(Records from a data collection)
>>>>

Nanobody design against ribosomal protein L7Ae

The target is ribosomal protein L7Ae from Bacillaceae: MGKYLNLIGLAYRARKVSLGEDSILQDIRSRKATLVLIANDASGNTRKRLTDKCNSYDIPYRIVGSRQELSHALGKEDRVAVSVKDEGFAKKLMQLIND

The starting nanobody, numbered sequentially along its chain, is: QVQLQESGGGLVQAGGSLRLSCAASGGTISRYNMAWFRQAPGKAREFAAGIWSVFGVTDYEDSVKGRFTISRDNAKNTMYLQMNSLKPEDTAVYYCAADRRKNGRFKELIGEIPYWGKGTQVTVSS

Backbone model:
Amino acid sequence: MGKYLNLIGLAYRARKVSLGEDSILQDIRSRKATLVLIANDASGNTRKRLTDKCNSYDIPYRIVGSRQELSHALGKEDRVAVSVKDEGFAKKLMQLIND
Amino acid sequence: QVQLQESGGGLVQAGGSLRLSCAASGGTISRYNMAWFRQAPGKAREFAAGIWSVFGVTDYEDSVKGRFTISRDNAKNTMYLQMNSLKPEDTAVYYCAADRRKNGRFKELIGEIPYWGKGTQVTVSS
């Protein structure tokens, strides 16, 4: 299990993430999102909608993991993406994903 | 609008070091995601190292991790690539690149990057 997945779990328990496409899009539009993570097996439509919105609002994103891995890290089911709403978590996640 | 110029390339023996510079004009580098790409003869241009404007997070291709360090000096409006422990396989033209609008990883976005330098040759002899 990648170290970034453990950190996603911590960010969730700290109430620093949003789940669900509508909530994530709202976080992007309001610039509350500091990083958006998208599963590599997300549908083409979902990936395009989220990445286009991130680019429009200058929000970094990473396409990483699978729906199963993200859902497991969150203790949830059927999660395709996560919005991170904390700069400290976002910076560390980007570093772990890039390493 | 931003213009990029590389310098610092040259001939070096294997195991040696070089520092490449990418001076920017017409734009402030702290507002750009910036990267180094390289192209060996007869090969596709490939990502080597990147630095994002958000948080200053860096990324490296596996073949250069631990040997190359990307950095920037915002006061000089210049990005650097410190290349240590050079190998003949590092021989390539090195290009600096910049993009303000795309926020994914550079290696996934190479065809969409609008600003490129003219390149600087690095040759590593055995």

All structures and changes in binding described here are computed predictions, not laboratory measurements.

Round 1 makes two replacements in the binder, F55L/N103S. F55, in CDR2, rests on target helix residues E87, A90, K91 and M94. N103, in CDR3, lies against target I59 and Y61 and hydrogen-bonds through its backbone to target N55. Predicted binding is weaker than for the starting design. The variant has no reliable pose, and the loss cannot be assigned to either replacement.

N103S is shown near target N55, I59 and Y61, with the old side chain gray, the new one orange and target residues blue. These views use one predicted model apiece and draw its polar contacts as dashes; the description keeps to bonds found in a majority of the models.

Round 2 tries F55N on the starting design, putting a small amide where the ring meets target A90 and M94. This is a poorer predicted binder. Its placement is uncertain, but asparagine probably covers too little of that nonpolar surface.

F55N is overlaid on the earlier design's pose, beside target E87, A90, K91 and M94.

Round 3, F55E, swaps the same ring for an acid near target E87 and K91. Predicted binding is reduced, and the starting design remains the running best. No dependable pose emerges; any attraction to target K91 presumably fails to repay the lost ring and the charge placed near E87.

<<<<
>>>>

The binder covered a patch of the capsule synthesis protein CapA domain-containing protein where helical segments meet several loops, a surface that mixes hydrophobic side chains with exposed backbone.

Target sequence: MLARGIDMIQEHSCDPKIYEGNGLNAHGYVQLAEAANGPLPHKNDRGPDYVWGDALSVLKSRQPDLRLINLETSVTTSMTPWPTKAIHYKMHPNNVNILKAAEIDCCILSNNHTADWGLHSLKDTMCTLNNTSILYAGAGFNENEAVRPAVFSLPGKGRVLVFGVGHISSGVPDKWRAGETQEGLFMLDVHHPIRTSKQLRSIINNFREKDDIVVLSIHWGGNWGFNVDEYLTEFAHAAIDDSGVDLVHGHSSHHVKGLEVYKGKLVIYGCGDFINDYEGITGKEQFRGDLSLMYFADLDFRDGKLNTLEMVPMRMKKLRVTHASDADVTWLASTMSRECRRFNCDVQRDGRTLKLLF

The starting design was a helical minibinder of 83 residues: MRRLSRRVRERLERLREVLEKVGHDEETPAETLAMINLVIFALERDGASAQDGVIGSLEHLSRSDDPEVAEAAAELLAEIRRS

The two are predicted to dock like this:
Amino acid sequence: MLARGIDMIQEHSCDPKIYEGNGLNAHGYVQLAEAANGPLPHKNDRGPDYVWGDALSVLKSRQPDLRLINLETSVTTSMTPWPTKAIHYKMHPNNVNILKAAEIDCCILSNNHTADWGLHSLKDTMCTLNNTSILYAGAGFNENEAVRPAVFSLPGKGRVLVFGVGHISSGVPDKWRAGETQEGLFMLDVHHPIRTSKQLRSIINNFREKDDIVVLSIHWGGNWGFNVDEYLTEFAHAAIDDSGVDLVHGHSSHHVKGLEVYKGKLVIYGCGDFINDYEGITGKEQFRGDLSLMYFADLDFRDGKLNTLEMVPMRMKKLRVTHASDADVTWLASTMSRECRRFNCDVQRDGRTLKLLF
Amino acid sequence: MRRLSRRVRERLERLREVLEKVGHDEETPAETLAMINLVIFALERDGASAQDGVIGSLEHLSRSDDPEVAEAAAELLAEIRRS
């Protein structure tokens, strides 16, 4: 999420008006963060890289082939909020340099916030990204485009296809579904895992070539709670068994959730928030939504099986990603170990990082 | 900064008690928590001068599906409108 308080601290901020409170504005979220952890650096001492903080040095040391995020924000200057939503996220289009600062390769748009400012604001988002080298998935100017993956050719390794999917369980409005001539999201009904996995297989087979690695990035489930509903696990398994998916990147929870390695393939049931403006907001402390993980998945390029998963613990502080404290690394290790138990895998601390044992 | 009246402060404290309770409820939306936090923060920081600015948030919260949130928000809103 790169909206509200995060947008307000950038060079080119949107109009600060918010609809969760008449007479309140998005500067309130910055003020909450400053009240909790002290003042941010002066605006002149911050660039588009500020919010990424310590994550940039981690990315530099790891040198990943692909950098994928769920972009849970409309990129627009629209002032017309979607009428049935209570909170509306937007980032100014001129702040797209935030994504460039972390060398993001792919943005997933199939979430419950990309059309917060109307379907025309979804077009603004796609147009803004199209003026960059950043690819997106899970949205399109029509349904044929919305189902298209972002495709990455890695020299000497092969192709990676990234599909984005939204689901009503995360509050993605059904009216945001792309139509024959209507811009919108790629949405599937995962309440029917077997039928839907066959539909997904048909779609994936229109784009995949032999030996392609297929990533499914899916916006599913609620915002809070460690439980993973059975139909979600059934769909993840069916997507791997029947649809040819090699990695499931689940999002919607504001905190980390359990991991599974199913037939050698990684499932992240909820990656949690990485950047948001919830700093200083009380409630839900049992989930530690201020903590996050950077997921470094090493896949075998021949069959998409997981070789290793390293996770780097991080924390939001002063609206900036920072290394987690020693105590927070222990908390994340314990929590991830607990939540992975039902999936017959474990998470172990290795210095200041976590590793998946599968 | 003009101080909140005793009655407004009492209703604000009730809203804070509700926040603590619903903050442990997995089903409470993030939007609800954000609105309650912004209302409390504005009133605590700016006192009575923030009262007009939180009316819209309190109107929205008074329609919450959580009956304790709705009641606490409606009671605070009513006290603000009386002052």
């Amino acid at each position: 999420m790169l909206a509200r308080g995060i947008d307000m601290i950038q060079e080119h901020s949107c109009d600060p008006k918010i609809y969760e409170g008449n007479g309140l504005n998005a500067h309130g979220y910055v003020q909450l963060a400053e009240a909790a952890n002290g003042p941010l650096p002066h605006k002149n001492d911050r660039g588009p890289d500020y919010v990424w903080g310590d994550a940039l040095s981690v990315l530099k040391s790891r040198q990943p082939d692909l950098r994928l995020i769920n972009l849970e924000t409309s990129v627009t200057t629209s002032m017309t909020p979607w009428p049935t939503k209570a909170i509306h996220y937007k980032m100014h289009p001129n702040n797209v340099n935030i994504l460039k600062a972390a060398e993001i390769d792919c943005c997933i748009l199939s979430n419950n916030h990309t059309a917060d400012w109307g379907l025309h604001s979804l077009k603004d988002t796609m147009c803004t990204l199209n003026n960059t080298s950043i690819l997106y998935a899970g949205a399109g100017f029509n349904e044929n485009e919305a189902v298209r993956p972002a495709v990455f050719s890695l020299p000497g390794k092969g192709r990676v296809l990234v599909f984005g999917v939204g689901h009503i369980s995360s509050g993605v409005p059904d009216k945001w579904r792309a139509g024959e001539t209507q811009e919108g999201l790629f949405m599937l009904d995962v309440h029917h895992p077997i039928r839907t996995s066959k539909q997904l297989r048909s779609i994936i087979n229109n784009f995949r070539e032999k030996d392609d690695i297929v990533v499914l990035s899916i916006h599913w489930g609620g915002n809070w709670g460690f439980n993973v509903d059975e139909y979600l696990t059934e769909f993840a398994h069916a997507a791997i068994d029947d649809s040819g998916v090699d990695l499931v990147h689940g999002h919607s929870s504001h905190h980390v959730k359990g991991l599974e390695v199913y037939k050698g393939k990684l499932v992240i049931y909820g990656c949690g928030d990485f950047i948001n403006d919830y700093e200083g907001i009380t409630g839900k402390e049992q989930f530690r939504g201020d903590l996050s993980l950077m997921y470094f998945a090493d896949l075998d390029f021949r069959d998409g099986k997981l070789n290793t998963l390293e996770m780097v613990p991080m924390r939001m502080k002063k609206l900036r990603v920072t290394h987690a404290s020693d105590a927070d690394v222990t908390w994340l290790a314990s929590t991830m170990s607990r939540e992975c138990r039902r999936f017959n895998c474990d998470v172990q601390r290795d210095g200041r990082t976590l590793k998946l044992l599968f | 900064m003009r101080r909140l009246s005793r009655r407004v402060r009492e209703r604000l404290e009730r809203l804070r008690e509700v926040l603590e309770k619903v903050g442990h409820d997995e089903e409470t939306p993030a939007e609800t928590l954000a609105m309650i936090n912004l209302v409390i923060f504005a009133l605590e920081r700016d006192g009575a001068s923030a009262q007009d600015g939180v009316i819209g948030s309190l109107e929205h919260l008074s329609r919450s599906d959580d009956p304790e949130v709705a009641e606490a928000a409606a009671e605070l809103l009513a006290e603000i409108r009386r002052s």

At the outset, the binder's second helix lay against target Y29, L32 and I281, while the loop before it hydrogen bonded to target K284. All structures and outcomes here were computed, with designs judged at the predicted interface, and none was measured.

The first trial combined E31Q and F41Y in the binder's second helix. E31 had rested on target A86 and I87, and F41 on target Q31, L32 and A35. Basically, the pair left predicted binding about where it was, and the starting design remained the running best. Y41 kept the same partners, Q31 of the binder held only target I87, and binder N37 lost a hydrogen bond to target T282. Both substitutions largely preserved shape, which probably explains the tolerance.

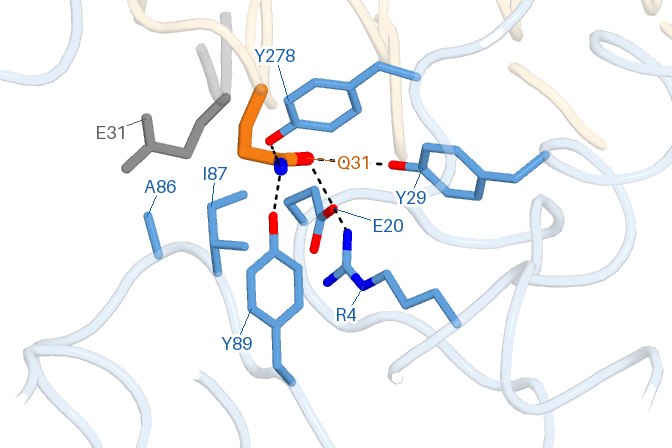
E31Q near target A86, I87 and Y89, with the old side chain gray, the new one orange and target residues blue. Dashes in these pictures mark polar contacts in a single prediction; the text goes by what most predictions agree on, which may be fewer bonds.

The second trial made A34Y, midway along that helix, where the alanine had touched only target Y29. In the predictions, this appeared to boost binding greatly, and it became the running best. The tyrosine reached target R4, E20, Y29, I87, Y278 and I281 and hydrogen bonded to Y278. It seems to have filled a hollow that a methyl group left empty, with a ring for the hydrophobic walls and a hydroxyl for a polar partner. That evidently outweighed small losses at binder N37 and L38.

<<<<

▶ [Required action] Check every line of the records, and copy the ones that hold the word "helical".

▶ [Task output]
The binder covered a patch of the capsule synthesis protein CapA domain-containing protein where helical segments meet several loops, a surface that mixes hydrophobic side chains with exposed backbone.
The starting design was a helical minibinder of 83 residues: MRRLSRRVRERLERLREVLEKVGHDEETPAETLAMINLVIFALERDGASAQDGVIGSLEHLSRSDDPEVAEAAAELLAEIRRS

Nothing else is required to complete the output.